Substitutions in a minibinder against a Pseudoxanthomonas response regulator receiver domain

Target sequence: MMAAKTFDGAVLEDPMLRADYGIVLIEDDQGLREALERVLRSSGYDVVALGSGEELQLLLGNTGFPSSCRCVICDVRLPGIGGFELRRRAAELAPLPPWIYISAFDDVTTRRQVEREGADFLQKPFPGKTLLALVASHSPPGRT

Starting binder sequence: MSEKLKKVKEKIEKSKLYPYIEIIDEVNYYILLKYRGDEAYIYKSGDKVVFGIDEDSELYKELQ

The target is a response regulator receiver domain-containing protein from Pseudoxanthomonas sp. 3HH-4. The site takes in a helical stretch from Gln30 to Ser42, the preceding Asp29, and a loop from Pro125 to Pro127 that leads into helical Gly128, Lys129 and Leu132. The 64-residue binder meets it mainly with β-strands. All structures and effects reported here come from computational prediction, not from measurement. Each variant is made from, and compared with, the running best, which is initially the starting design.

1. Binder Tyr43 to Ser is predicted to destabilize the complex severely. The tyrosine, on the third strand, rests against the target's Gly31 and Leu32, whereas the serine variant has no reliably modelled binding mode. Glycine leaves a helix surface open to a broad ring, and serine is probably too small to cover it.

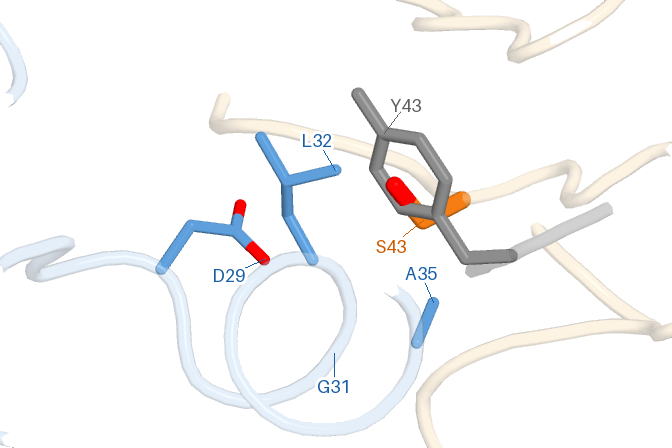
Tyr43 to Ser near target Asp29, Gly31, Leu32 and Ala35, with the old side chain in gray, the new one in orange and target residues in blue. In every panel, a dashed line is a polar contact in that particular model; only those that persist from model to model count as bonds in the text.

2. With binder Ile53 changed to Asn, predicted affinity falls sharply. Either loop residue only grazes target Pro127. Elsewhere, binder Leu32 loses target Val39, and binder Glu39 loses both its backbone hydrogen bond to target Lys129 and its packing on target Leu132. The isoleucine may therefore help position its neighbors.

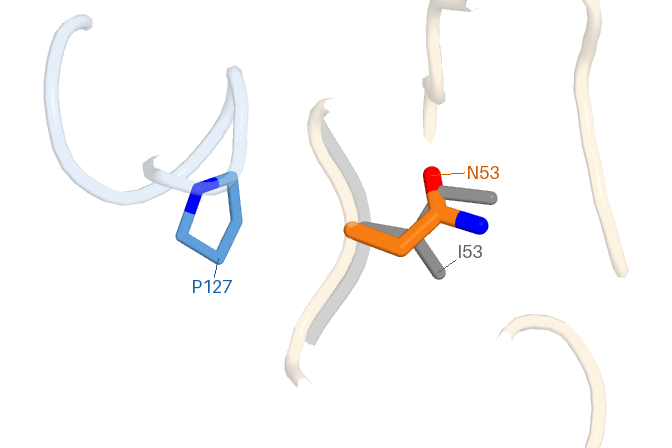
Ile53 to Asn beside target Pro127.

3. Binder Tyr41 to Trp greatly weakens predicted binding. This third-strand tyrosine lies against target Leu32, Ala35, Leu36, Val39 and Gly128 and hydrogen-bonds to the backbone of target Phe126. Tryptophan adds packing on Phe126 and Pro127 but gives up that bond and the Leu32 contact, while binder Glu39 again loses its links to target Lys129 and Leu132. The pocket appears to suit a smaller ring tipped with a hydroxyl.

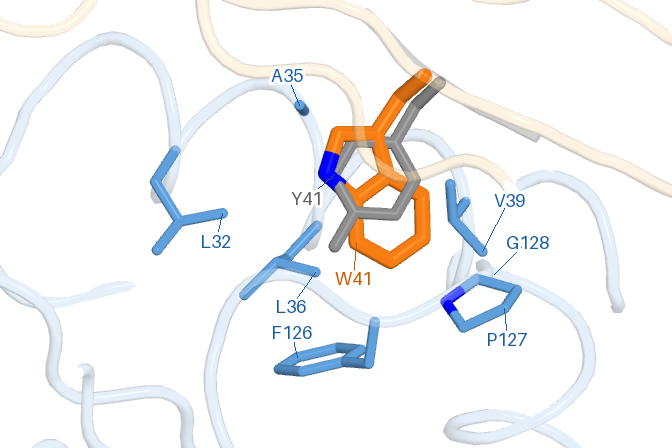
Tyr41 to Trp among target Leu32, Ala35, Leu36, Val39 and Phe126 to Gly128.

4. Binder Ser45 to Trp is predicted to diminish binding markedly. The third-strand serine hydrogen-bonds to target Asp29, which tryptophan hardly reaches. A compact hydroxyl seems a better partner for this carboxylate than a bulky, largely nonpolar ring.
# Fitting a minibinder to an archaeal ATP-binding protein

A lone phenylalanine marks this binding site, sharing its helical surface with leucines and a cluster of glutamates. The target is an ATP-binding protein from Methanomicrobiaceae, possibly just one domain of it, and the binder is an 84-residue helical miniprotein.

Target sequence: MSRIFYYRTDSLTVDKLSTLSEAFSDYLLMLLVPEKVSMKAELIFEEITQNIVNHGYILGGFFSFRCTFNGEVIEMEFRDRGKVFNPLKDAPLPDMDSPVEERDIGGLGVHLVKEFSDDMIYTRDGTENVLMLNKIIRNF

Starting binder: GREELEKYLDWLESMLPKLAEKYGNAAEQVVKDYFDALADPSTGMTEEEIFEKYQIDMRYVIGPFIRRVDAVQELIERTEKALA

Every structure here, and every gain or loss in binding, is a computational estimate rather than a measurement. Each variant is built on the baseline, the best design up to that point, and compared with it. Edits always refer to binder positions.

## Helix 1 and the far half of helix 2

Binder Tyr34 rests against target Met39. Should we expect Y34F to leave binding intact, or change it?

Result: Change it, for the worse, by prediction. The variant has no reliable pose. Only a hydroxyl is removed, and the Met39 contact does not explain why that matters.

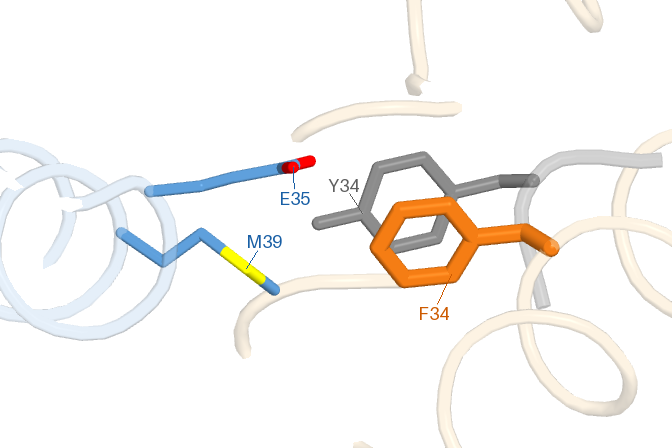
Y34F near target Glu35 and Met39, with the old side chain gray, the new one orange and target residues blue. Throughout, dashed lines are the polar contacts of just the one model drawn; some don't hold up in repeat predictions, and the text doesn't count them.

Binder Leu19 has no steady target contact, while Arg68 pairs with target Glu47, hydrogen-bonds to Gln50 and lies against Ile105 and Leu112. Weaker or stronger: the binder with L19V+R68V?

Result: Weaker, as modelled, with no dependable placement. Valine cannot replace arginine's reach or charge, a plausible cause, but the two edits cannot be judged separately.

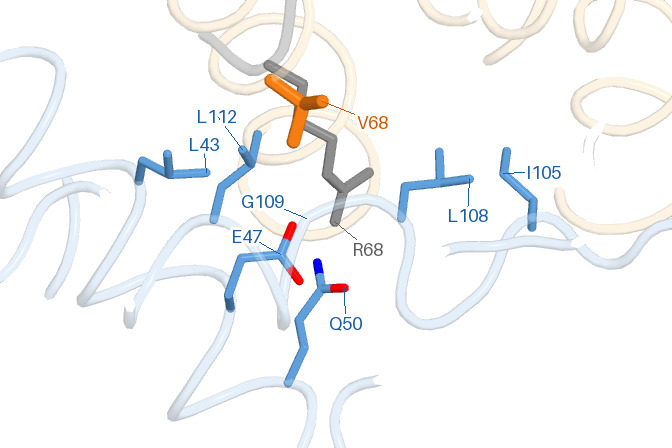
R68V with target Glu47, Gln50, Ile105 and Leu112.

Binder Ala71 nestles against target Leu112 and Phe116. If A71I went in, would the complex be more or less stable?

************

WHAT NEEDS TO BE DONE
All of the material above must be retyped exactly, line for line, with the images dropped.

WRITTEN SOLUTION
Substitutions in a minibinder against a Pseudoxanthomonas response regulator receiver domain

Target sequence: MMAAKTFDGAVLEDPMLRADYGIVLIEDDQGLREALERVLRSSGYDVVALGSGEELQLLLGNTGFPSSCRCVICDVRLPGIGGFELRRRAAELAPLPPWIYISAFDDVTTRRQVEREGADFLQKPFPGKTLLALVASHSPPGRT

Starting binder sequence: MSEKLKKVKEKIEKSKLYPYIEIIDEVNYYILLKYRGDEAYIYKSGDKVVFGIDEDSELYKELQ

The target is a response regulator receiver domain-containing protein from Pseudoxanthomonas sp. 3HH-4. The site takes in a helical stretch from Gln30 to Ser42, the preceding Asp29, and a loop from Pro125 to Pro127 that leads into helical Gly128, Lys129 and Leu132. The 64-residue binder meets it mainly with β-strands. All structures and effects reported here come from computational prediction, not from measurement. Each variant is made from, and compared with, the running best, which is initially the starting design.

1. Binder Tyr43 to Ser is predicted to destabilize the complex severely. The tyrosine, on the third strand, rests against the target's Gly31 and Leu32, whereas the serine variant has no reliably modelled binding mode. Glycine leaves a helix surface open to a broad ring, and serine is probably too small to cover it.

Tyr43 to Ser near target Asp29, Gly31, Leu32 and Ala35, with the old side chain in gray, the new one in orange and target residues in blue. In every panel, a dashed line is a polar contact in that particular model; only those that persist from model to model count as bonds in the text.

2. With binder Ile53 changed to Asn, predicted affinity falls sharply. Either loop residue only grazes target Pro127. Elsewhere, binder Leu32 loses target Val39, and binder Glu39 loses both its backbone hydrogen bond to target Lys129 and its packing on target Leu132. The isoleucine may therefore help position its neighbors.

Ile53 to Asn beside target Pro127.

3. Binder Tyr41 to Trp greatly weakens predicted binding. This third-strand tyrosine lies against target Leu32, Ala35, Leu36, Val39 and Gly128 and hydrogen-bonds to the backbone of target Phe126. Tryptophan adds packing on Phe126 and Pro127 but gives up that bond and the Leu32 contact, while binder Glu39 again loses its links to target Lys129 and Leu132. The pocket appears to suit a smaller ring tipped with a hydroxyl.

Tyr41 to Trp among target Leu32, Ala35, Leu36, Val39 and Phe126 to Gly128.

4. Binder Ser45 to Trp is predicted to diminish binding markedly. The third-strand serine hydrogen-bonds to target Asp29, which tryptophan hardly reaches. A compact hydroxyl seems a better partner for this carboxylate than a bulky, largely nonpolar ring.
# Fitting a minibinder to an archaeal ATP-binding protein

A lone phenylalanine marks this binding site, sharing its helical surface with leucines and a cluster of glutamates. The target is an ATP-binding protein from Methanomicrobiaceae, possibly just one domain of it, and the binder is an 84-residue helical miniprotein.

Target sequence: MSRIFYYRTDSLTVDKLSTLSEAFSDYLLMLLVPEKVSMKAELIFEEITQNIVNHGYILGGFFSFRCTFNGEVIEMEFRDRGKVFNPLKDAPLPDMDSPVEERDIGGLGVHLVKEFSDDMIYTRDGTENVLMLNKIIRNF

Starting binder: GREELEKYLDWLESMLPKLAEKYGNAAEQVVKDYFDALADPSTGMTEEEIFEKYQIDMRYVIGPFIRRVDAVQELIERTEKALA

Every structure here, and every gain or loss in binding, is a computational estimate rather than a measurement. Each variant is built on the baseline, the best design up to that point, and compared with it. Edits always refer to binder positions.

## Helix 1 and the far half of helix 2

Binder Tyr34 rests against target Met39. Should we expect Y34F to leave binding intact, or change it?

Result: Change it, for the worse, by prediction. The variant has no reliable pose. Only a hydroxyl is removed, and the Met39 contact does not explain why that matters.

Y34F near target Glu35 and Met39, with the old side chain gray, the new one orange and target residues blue. Throughout, dashed lines are the polar contacts of just the one model drawn; some don't hold up in repeat predictions, and the text doesn't count them.

Binder Leu19 has no steady target contact, while Arg68 pairs with target Glu47, hydrogen-bonds to Gln50 and lies against Ile105 and Leu112. Weaker or stronger: the binder with L19V+R68V?

Result: Weaker, as modelled, with no dependable placement. Valine cannot replace arginine's reach or charge, a plausible cause, but the two edits cannot be judged separately.

R68V with target Glu47, Gln50, Ile105 and Leu112.

Binder Ala71 nestles against target Leu112 and Phe116. If A71I went in, would the complex be more or less stable?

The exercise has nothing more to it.